Used in dentistry for a number of decades, the procedure is usually carried out soon after the adult teeth present themselves in the mouth this usually takes place when a child reaches approximately six years of age. The second molar teeth, which emerge when a youngster is around 12 years old, can also be fissure sealed.
Children who have issues with decay in other areas of their mouth could also benefit from the use of fissure sealants to provide a solution to a problem that is likely to worsen rapidly.
Is there braces for children?
Growth modification treatment cannot be done in adults. If a person requires correction of severely disproportionate or displaced jaws after the growth is over, then orthodontic treatment alone would give a compromised result. Only surgical correction of one or both the jaws combined with orthodontic treatment would give the best possible result in such cases.
Teeth become irregular or protruding when the jaws are smaller and the teeth are bigger. Spaces develop among teeth when the teeth are smaller and the jaws are larger. Any irregularity of the teeth can be treated orthodontically even at the age of 40 to 45 years. It is not the age of the patient but the condition of the tooth-supporting bone that determines the feasibility of orthodontic treatment.
For the correction of crowded or protruding teeth, it becomes necessary to remove two permanent teeth from each jaw. This creates spaces in which the front teeth are moved to align them and relocate them in a better position. Removing teeth does not affect the eyes or any other part of the body. It is not necessary to remove teeth in cases where spaces exist among teeth. These can be closed by moving the teeth.
Removable or fixed orthodontic appliances, commonly known as braces, are used to align and relocate teeth. Fixed braces have much better control over the tooth movements and hence give much better results.

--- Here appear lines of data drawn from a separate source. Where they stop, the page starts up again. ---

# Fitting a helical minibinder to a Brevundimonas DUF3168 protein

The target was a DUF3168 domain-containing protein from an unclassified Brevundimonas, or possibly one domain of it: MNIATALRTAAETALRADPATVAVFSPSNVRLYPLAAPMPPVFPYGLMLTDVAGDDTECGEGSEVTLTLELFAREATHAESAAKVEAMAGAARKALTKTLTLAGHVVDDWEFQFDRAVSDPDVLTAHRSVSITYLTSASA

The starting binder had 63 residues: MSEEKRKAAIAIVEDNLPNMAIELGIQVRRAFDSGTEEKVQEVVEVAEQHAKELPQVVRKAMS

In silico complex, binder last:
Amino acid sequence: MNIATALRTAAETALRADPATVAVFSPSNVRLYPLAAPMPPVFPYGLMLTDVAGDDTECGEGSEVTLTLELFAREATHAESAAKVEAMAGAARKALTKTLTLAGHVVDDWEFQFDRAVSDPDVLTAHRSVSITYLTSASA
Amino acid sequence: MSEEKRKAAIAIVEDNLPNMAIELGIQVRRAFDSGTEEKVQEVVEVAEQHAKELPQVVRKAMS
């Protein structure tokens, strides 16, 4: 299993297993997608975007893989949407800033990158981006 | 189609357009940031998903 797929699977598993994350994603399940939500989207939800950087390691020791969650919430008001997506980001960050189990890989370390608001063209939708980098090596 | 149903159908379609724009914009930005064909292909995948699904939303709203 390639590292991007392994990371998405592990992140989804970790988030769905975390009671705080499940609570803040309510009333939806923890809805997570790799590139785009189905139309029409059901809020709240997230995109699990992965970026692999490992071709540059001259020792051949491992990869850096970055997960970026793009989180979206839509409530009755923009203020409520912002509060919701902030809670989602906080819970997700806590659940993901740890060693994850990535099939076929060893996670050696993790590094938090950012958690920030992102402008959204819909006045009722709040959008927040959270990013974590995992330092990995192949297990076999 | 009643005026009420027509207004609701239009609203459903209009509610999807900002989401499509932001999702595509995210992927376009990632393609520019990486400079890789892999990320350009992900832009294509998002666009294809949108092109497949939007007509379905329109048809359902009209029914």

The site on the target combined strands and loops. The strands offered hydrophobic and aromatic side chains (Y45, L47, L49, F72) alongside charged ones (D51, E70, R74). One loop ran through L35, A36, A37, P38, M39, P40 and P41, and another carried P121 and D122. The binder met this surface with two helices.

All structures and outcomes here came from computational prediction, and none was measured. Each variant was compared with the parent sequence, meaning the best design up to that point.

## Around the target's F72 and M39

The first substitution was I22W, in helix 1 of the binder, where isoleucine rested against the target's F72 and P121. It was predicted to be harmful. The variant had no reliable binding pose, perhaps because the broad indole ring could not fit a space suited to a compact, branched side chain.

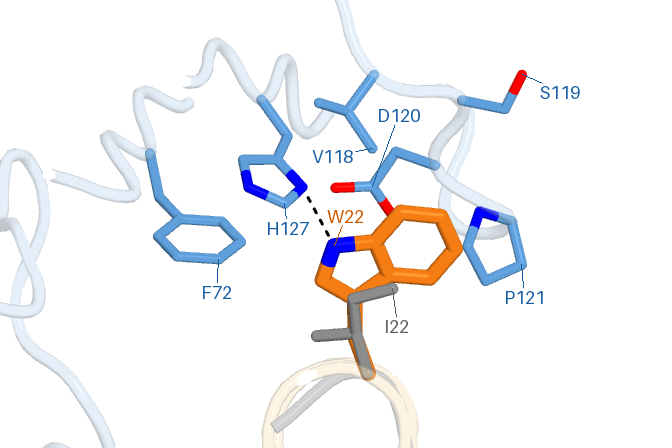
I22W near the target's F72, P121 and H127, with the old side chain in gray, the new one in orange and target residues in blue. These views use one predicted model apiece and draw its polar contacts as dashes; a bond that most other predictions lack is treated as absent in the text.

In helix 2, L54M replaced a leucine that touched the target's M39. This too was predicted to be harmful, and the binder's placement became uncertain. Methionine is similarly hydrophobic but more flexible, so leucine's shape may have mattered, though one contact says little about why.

Usually metal braces are used but now tooth-coloured ceramic braces (also known as clear braces) are also available which are aesthetically more acceptable.
In younger patients sometimes we do treatments called 2 X 4 appliance where only anterior 4 teeth and posterior 4 teeth are attached with orthodontic braces for minor teeth correction before going onto some other training appliances.
Is there braces for children?
Sometimes we use Trainers which are products from Myofunctional research Co in Australia for training and modulation of growth in young children in the range of 6-12 years.